El músico aclaró que no se identifica como peronista, aunque señaló que el peronismo ha tenido históricamente un peso relevante en la política de La Rioja. En el mismo mensaje, planteó una lectura personal sobre la historia provincial y nacional, y cuestionó políticas de privatización implementadas en los años 90, así como medidas actuales que —según su mirada— afectan a distintos sectores como la salud, la educación, los jubilados, los científicos y los trabajadores.

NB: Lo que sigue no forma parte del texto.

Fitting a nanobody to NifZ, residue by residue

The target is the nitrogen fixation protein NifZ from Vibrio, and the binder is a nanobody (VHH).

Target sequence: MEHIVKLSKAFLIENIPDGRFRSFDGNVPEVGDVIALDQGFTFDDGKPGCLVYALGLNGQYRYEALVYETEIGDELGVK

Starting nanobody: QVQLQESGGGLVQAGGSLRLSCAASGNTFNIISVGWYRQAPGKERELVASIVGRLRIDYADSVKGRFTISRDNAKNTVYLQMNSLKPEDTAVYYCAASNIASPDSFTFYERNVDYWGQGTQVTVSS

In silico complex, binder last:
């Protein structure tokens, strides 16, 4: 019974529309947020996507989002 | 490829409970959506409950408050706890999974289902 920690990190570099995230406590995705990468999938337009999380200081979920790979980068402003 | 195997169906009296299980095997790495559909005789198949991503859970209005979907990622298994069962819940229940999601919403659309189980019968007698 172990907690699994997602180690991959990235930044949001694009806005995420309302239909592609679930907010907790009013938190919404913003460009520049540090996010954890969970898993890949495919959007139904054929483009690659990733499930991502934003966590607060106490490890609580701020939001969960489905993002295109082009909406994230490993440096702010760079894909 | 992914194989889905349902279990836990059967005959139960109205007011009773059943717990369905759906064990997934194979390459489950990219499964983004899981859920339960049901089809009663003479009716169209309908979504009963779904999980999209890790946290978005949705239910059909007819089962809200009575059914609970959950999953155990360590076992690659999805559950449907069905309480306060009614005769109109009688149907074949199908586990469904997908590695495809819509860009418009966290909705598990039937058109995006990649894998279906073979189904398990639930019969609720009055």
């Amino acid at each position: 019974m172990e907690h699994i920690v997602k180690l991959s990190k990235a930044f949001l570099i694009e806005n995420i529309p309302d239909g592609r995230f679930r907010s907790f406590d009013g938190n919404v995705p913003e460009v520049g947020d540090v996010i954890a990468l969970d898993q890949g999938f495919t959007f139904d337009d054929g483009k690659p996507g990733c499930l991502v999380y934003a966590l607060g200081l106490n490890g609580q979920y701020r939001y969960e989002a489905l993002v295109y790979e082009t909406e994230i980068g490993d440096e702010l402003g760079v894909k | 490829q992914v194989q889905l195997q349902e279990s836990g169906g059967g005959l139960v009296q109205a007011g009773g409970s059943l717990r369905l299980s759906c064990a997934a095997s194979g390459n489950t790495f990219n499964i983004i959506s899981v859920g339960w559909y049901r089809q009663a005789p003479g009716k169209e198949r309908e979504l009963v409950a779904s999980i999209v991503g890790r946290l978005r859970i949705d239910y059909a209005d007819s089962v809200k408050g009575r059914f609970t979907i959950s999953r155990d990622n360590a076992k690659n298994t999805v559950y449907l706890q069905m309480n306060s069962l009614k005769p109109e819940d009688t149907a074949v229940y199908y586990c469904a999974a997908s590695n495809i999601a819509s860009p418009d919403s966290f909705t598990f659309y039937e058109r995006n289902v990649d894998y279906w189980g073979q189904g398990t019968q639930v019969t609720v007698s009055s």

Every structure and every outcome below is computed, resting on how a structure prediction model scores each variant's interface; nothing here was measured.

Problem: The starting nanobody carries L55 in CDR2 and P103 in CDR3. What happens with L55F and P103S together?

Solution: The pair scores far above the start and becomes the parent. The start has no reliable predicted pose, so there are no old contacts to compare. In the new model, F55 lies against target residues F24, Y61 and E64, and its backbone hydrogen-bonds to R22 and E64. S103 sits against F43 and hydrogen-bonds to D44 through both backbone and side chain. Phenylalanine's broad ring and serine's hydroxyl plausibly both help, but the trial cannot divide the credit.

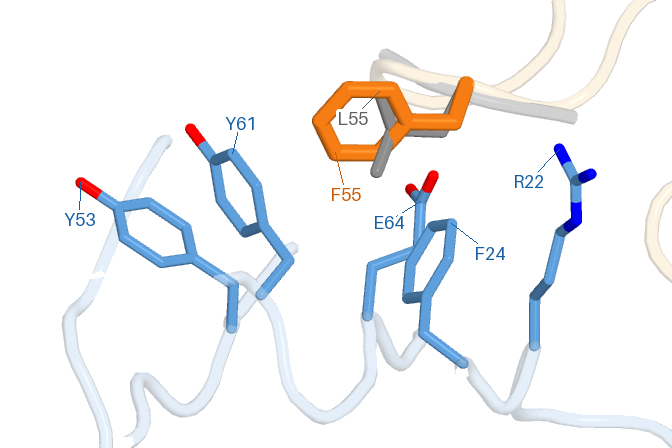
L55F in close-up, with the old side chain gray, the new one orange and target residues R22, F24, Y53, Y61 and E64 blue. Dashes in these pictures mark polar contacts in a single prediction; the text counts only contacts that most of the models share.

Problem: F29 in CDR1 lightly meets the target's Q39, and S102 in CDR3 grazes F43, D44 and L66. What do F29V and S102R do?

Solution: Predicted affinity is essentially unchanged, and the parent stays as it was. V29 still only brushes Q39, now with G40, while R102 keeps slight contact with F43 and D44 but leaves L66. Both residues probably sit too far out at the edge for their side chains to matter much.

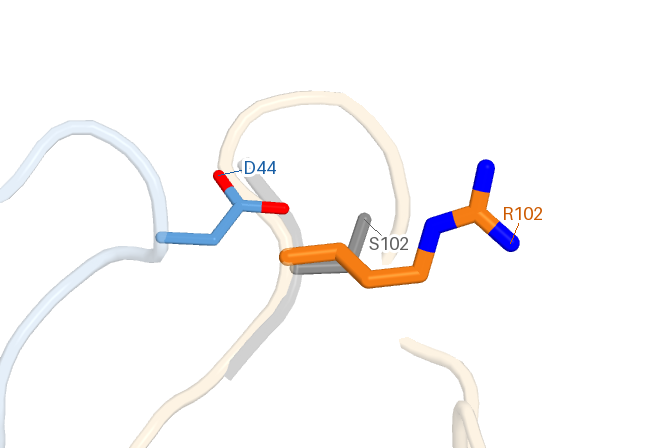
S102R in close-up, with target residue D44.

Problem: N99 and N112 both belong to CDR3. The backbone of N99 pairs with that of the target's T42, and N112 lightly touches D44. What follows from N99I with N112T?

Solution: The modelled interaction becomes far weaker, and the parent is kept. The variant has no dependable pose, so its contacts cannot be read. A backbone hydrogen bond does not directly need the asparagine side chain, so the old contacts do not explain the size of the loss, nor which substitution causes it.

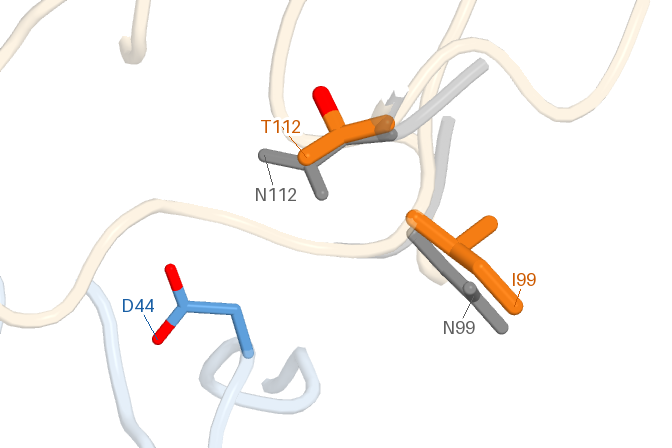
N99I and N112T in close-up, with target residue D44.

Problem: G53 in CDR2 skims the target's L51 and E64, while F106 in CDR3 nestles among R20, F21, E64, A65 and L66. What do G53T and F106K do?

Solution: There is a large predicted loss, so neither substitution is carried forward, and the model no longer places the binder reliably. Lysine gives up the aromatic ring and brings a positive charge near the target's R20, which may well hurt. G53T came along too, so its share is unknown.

Las declaraciones se dieron en el marco de la visita institucional de Villarruel a La Rioja, donde mantuvo una agenda con el gobernador Ricardo Quintela y otras autoridades provinciales, además de participar de actividades oficiales y de la Fiesta Nacional de la Chaya.

En su mensaje, González reiteró que sus expresiones en el escenario se vinculan con su posicionamiento sobre los derechos humanos y la memoria histórica, y sostuvo que, desde su perspectiva, los crímenes de la última dictadura no deben relativizarse ni negarse.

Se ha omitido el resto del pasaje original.